Two billion people, or one third of the world’s population, are estimated to be infected with Mycobacterium tuberculosis, the bacteria which cause tuberculosis (TB). According to WHO’s Global Tuberculosis Control 2009 update report, in 2008 there were approximately 1.3 million TB deaths, and an additional 520,000 TB deaths among HIV positive individuals 1.
TB is an airborne pathogen, transmitted after prolonged, close contact with coughing and sneezing infectious individuals. (It would be highly unlikely to pick up TB on the bus or train!)2. After inhalation of airborne droplets containing the bacteria, M. tuberculosis generally moves to rest within the lungs, though infection of other parts of the body can also occur 3.

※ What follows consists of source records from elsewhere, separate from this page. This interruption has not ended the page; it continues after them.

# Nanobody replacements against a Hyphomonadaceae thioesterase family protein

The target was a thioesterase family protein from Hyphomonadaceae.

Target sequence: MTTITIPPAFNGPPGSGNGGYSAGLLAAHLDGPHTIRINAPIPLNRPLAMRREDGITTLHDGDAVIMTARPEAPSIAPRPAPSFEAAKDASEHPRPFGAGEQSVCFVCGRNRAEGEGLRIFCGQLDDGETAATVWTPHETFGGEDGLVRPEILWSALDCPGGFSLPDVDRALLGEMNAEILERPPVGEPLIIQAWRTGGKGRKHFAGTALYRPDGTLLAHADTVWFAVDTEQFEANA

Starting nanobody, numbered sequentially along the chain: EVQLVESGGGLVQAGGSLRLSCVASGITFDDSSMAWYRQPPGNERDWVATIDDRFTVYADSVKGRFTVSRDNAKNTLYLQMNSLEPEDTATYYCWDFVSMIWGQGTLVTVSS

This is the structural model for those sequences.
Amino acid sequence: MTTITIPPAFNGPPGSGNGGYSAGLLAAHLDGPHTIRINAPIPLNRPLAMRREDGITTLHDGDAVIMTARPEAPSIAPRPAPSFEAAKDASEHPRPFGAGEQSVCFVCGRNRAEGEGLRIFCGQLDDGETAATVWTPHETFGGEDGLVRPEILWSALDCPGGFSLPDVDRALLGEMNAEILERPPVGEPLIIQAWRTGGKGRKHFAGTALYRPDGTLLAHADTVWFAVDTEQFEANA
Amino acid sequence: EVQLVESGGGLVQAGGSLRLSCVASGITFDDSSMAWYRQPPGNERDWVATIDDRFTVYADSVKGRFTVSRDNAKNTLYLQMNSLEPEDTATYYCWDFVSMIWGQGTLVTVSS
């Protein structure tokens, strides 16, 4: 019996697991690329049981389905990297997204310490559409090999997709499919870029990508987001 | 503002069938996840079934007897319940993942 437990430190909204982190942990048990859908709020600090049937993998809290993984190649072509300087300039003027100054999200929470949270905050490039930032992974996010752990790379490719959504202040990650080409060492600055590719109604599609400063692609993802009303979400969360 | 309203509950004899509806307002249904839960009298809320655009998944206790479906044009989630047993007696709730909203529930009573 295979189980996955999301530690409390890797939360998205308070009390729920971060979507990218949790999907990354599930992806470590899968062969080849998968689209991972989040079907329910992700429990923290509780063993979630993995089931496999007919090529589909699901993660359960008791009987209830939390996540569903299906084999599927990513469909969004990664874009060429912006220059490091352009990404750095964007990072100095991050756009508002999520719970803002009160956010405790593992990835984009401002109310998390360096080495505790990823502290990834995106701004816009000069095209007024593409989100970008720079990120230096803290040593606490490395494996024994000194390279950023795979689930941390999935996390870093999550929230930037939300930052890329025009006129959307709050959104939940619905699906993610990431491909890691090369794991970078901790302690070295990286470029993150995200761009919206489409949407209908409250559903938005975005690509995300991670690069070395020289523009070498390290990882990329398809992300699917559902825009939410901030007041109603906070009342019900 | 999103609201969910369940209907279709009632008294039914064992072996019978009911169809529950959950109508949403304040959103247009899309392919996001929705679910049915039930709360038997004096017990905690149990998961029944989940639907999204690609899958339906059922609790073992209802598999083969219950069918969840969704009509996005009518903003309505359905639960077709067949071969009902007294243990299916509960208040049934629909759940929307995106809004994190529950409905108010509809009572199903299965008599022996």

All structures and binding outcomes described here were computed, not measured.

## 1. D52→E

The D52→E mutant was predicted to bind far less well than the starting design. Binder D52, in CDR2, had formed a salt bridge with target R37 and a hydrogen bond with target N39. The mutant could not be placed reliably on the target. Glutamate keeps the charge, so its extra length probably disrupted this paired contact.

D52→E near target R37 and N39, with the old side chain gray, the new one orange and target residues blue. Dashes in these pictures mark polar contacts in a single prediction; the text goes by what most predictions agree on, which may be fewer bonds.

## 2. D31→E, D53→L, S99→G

With WHO’s Stop TB campaign, there appears to be global co-operation to dramatically reduce the world’s TB burden. Reaching 2015 milestones is amongst the Millennium Development Goals (MDG) (Target 6.c) to target HIV/AIDS, malaria and other diseases, including TB. Compiled with data from 198 countries and covering more than 99% of the global population, the 2009 TB report update provides evidence that deaths from TB are on track to be halved by 2015 (in comparison with 1990 rates), and will likely meet MDG targets. During the past 15 years, 36 million people are thought to have been cured of TB and 8 million deaths averted. In the past 12 months, 2.3 million people, around 87% of those treated, have been cured of TB and the global 2008 target for cure of TB has been exceeded by 2% 1. While directly observed treatment (DOT) program costs ranged from $100 to $5000 in different areas of the world, WHO considers this program the ‘most cost-effective approach in the fight against tuberculosis’.